九连凭战功扩编为一营,这支部队也从一排升格为一连,可骨子里的东西,半分没变。
如今还活着的青山村老兵,全成了这支部队的班排骨干。
那股对鬼子刻进骨头里的狠劲,那份血海深仇,从来没因时间流逝、番号更迭,消减半分。
胡义是一营的主官,从他指挥第一仗——伏击鬼子抢粮队起,就烙下了独一份的行事风格:对鬼子,一律不留活口。

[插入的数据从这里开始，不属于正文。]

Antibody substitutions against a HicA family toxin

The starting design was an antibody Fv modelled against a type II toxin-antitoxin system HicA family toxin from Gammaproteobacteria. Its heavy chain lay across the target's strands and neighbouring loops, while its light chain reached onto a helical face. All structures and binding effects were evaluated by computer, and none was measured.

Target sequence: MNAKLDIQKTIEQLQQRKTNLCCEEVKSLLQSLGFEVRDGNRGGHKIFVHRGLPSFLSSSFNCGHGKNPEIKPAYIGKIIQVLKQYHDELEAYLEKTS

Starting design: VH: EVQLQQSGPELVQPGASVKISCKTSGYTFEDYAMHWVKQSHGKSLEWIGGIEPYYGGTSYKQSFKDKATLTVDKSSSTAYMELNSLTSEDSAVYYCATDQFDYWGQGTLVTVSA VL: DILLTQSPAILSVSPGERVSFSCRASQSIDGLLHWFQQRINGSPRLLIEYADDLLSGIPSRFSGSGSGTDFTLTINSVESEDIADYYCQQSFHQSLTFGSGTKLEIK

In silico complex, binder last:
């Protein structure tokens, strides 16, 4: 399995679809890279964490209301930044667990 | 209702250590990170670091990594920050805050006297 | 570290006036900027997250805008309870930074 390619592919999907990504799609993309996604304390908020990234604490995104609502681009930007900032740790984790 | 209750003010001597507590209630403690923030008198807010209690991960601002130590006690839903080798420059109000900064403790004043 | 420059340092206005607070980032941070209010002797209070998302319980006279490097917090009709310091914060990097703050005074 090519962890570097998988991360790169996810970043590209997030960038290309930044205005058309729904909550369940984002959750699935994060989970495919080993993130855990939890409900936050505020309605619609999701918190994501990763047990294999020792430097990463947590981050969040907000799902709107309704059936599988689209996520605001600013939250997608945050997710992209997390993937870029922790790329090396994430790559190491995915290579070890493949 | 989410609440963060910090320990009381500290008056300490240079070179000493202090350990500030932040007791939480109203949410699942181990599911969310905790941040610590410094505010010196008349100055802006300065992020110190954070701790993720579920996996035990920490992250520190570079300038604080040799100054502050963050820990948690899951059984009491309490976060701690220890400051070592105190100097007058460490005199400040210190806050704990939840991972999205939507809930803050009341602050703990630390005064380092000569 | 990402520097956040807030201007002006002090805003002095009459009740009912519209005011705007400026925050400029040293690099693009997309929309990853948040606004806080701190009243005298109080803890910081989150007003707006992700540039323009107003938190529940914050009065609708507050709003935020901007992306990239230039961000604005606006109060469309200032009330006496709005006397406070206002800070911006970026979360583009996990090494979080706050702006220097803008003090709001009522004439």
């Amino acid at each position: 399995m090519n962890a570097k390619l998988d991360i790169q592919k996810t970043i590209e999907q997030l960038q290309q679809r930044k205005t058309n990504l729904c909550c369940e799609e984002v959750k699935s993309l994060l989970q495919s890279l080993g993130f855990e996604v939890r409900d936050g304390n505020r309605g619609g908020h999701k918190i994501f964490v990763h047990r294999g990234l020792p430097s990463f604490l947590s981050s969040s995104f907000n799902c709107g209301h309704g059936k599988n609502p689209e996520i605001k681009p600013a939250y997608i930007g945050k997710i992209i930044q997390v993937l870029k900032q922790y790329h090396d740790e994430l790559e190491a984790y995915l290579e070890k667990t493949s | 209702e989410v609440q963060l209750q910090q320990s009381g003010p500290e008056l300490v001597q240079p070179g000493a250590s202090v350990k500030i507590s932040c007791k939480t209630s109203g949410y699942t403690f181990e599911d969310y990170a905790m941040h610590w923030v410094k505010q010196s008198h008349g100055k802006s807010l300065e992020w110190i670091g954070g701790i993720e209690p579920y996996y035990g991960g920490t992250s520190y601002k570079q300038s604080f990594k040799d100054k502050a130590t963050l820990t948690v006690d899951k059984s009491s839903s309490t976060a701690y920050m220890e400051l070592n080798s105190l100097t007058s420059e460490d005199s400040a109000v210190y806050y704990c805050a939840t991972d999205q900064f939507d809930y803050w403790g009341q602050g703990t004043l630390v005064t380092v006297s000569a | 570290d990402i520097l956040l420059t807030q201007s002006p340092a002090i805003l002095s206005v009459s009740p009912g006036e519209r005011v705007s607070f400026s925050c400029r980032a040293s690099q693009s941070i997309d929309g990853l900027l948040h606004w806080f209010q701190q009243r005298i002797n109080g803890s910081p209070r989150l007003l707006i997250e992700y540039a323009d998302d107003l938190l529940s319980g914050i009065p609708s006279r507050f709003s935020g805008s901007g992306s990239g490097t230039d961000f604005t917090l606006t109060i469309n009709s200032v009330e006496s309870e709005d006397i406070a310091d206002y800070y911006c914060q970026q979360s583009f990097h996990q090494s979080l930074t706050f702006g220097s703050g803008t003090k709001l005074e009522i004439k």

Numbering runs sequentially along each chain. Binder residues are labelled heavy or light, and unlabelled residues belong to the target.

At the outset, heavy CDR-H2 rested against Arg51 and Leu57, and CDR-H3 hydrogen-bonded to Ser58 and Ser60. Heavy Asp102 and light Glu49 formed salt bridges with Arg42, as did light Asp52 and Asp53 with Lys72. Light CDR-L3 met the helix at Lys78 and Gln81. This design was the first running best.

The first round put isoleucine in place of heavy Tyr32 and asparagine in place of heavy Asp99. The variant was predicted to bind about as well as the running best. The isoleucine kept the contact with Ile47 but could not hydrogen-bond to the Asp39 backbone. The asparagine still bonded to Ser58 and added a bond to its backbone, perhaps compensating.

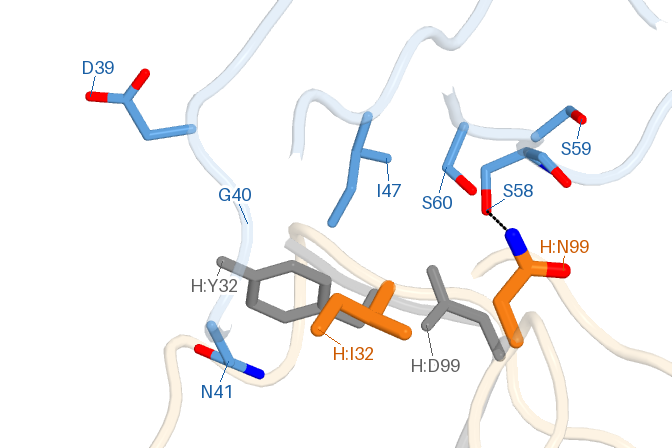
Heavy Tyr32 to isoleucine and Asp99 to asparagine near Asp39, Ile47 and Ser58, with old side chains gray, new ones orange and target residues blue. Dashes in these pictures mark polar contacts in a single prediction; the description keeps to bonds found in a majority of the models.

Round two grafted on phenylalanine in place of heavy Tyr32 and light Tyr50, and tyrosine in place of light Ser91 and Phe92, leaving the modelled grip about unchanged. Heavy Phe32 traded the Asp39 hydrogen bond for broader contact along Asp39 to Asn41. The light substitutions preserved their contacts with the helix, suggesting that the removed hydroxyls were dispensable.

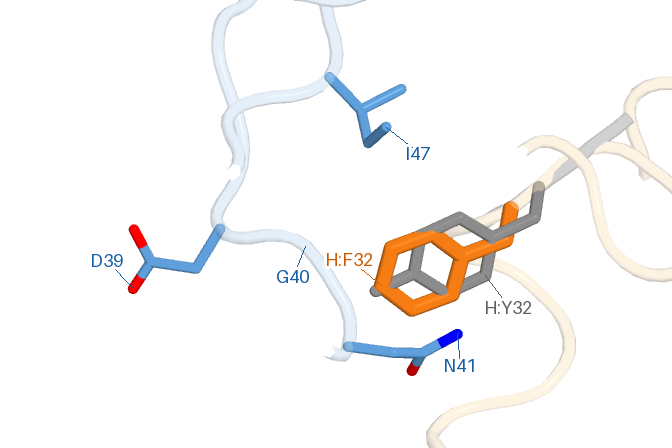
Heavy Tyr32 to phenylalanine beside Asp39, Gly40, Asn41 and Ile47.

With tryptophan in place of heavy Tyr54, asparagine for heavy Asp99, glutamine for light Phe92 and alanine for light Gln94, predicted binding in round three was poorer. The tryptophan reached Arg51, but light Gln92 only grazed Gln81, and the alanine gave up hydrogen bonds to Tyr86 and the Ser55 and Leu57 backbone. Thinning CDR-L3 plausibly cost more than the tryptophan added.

对石成痴迷收集鬼子人头的癖好,胡义始终睁一只眼闭一只眼,从不多加约束。
也正因如此,这次打扫战场,注定又是一番格外“特别”的景象。
田三七从后勤部借来两辆独轮车,用装满泥土的麻袋在车上垒起简易移动掩体。
随后带着战士们沿谷口,步步谨慎地向山谷深处摸索推进。
战场上的人都懂,打扫战场,往往比正面厮杀更凶险。
鬼子信奉武士道,个个死硬到底。
不少伤兵就憋着一口气,专等我方打扫人员靠近,便拉响手雷同归于尽。
可田三七在这方面是老油条了,鬼子这套拉人垫背的把戏,在他面前半分机会都没有。
此时的鬼愁涧,刚结束一场惨烈血战,活脱脱一座巨大的修罗场。
阴风卷着硝烟在谷里打旋,像是从地狱深处钻出来的怨魂,发出鬼哭似的呜咽。
空气里裹着浓得化不开的血腥味,那是死亡与仇恨搅在一起的味道,厚重得压得人喘不过气。
可这地狱般的景象,半点没让田三七带的战士们动容。
跟着胡义一路杀过来,什么大阵仗他们没见过?
酒站一战,胡义以水为兵,全歼来犯的一个中队鬼子加一个营伪军;
困马山一役,他借地形布下八卦阵,生生打残两个大队的鬼子,歼灭过半,残兵狼狈逃出山去。
哪一场的阵仗,不比眼下这大?
更何况带队的田三七,是从独立团原尖刀二连出来的,那是跟鬼子白刃对刺眼都不眨的狠角色。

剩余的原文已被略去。